■ PROBLEM DETAILS
From the line with "Modeller: Binder N13" to the end of the data below, restate each line word for word, both ends included, without the pictures.

■ EXTRACTED INFORMATION
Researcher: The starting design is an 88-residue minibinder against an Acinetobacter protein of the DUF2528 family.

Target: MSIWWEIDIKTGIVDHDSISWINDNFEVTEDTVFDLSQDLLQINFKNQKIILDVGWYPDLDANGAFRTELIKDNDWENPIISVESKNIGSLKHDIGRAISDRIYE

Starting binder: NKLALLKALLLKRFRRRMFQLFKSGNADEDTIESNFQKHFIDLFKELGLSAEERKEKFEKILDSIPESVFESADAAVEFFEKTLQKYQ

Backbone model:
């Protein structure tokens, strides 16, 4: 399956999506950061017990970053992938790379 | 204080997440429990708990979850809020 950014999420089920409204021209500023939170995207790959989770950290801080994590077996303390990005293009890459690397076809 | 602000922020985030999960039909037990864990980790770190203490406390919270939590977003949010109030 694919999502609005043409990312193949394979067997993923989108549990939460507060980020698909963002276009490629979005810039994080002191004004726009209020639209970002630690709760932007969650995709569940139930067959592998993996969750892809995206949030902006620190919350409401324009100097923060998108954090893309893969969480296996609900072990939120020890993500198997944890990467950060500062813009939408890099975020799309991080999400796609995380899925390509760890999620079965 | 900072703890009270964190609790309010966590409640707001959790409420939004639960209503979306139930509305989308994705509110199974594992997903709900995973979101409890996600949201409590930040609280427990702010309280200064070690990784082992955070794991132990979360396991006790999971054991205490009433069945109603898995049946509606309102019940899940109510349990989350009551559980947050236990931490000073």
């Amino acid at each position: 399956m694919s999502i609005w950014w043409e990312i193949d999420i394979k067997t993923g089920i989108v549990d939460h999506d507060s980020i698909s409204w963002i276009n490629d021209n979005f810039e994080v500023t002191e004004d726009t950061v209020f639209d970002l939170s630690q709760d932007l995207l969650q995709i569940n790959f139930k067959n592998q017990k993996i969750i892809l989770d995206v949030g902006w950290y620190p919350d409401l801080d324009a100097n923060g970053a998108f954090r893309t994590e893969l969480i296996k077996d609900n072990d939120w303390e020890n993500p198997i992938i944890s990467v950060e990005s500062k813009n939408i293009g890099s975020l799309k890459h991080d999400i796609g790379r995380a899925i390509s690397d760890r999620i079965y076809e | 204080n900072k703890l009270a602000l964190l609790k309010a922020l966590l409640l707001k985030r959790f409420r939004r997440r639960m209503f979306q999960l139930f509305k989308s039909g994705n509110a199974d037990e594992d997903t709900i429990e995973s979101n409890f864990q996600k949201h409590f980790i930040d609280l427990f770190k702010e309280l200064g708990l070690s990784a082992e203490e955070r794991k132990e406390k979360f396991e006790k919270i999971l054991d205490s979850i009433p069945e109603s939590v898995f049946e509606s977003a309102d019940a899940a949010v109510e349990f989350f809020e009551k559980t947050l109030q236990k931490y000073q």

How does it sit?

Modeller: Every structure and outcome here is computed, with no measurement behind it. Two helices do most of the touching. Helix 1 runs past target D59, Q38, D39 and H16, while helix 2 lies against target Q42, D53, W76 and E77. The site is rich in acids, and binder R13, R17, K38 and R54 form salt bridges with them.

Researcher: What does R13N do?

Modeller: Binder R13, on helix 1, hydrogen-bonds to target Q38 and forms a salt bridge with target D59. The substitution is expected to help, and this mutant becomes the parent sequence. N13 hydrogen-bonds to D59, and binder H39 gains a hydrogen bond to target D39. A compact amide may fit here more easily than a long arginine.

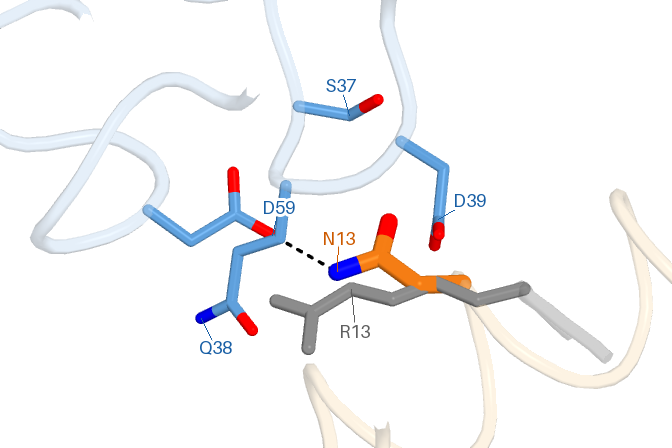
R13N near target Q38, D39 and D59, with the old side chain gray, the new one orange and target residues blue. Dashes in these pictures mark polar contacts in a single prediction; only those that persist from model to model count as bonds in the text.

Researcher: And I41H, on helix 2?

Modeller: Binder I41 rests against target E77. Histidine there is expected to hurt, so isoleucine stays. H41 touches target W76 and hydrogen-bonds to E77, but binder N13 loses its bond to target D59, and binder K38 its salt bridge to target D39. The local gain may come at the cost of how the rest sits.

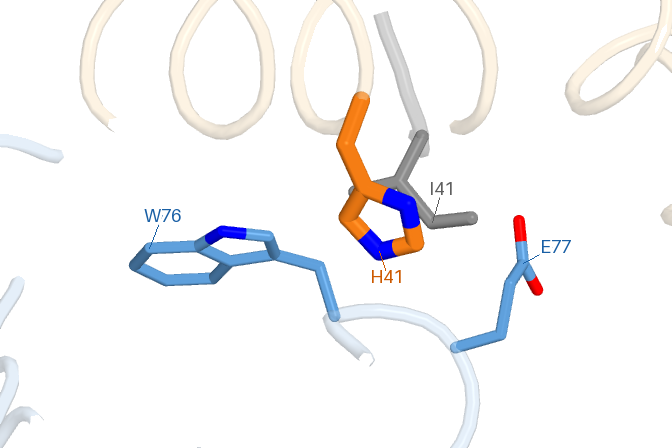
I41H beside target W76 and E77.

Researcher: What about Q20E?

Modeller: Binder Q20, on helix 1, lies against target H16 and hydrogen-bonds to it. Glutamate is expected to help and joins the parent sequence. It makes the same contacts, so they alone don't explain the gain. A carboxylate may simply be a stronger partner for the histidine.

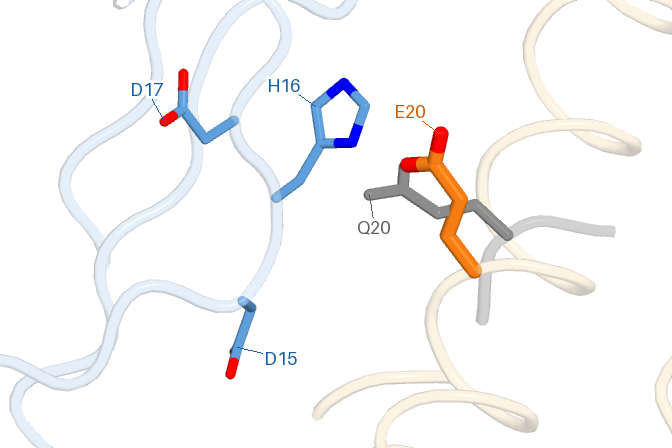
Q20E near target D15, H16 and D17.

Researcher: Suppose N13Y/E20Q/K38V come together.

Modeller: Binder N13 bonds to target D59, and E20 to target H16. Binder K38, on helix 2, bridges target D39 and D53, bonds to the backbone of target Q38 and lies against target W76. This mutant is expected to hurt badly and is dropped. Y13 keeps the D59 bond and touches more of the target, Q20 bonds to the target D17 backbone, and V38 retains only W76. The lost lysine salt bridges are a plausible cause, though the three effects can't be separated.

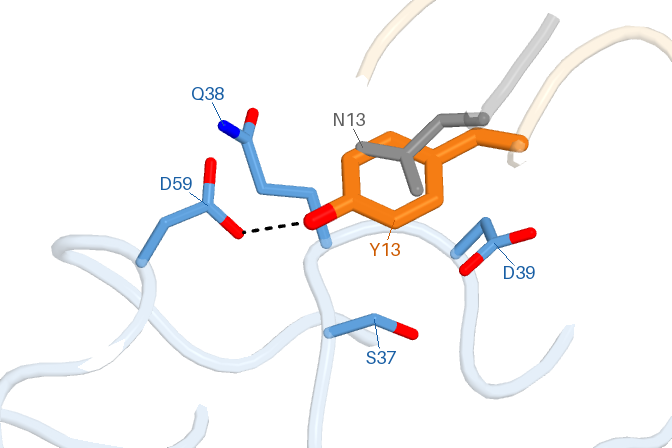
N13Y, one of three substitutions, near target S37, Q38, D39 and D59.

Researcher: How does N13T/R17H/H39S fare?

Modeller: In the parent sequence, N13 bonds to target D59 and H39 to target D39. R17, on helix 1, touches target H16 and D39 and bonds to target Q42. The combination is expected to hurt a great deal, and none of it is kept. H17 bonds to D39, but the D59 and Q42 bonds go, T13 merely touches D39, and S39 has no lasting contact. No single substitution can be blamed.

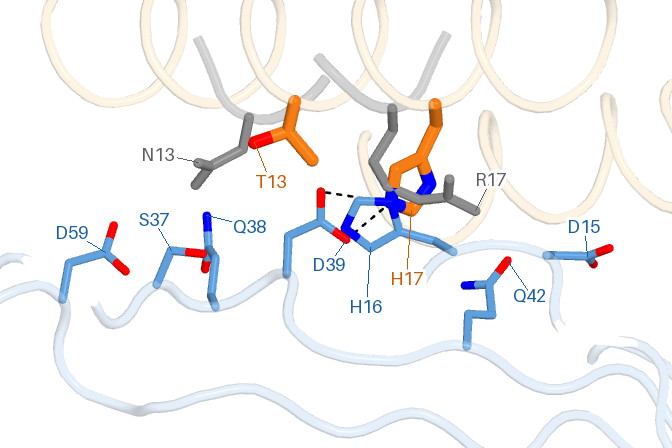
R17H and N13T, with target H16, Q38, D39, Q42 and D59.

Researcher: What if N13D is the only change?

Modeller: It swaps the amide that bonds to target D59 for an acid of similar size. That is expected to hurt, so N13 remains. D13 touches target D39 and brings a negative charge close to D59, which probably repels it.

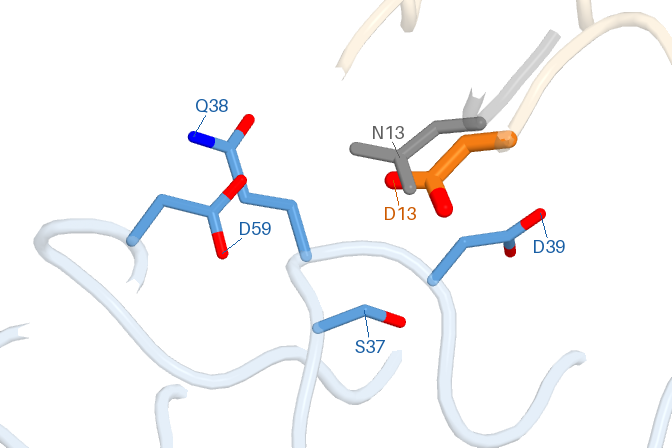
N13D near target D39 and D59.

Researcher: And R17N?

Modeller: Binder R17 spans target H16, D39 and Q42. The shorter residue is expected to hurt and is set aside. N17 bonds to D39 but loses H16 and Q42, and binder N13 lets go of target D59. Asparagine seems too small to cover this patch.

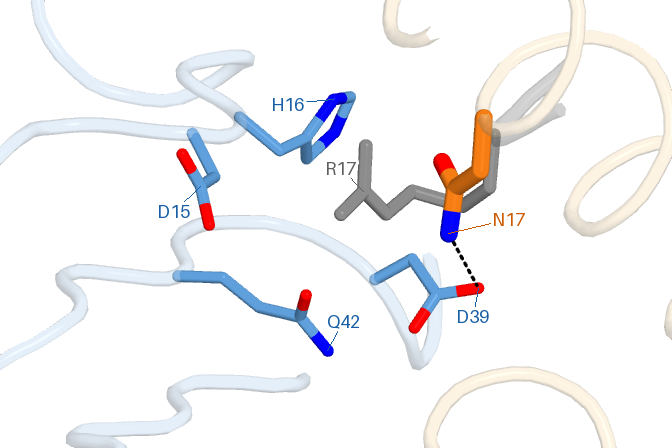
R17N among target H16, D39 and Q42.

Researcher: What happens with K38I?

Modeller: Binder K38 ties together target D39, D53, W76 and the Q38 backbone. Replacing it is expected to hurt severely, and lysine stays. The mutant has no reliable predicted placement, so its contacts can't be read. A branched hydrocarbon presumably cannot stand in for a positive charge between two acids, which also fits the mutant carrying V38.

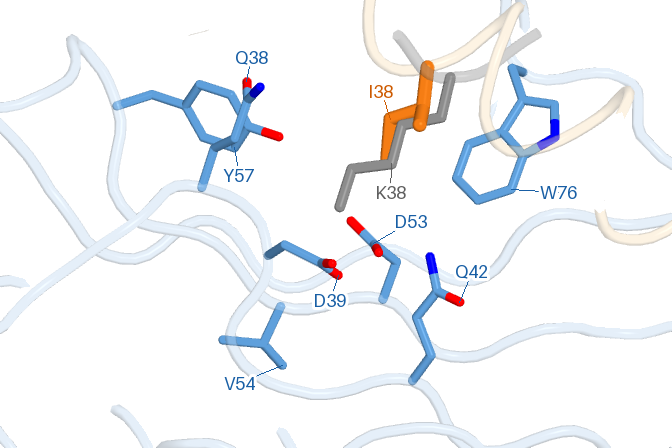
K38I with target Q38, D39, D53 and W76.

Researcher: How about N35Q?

■ RESULT OF THIS EXERCISE
Modeller: Binder N13 bonds to target D59, and E20 to target H16. Binder K38, on helix 2, bridges target D39 and D53, bonds to the backbone of target Q38 and lies against target W76. This mutant is expected to hurt badly and is dropped. Y13 keeps the D59 bond and touches more of the target, Q20 bonds to the target D17 backbone, and V38 retains only W76. The lost lysine salt bridges are a plausible cause, though the three effects can't be separated.

N13Y, one of three substitutions, near target S37, Q38, D39 and D59.

Researcher: How does N13T/R17H/H39S fare?

Modeller: In the parent sequence, N13 bonds to target D59 and H39 to target D39. R17, on helix 1, touches target H16 and D39 and bonds to target Q42. The combination is expected to hurt a great deal, and none of it is kept. H17 bonds to D39, but the D59 and Q42 bonds go, T13 merely touches D39, and S39 has no lasting contact. No single substitution can be blamed.

R17H and N13T, with target H16, Q38, D39, Q42 and D59.

Researcher: What if N13D is the only change?

Modeller: It swaps the amide that bonds to target D59 for an acid of similar size. That is expected to hurt, so N13 remains. D13 touches target D39 and brings a negative charge close to D59, which probably repels it.

N13D near target D39 and D59.

Researcher: And R17N?

Modeller: Binder R17 spans target H16, D39 and Q42. The shorter residue is expected to hurt and is set aside. N17 bonds to D39 but loses H16 and Q42, and binder N13 lets go of target D59. Asparagine seems too small to cover this patch.

R17N among target H16, D39 and Q42.

Researcher: What happens with K38I?

Modeller: Binder K38 ties together target D39, D53, W76 and the Q38 backbone. Replacing it is expected to hurt severely, and lysine stays. The mutant has no reliable predicted placement, so its contacts can't be read. A branched hydrocarbon presumably cannot stand in for a positive charge between two acids, which also fits the mutant carrying V38.

K38I with target Q38, D39, D53 and W76.

Researcher: How about N35Q?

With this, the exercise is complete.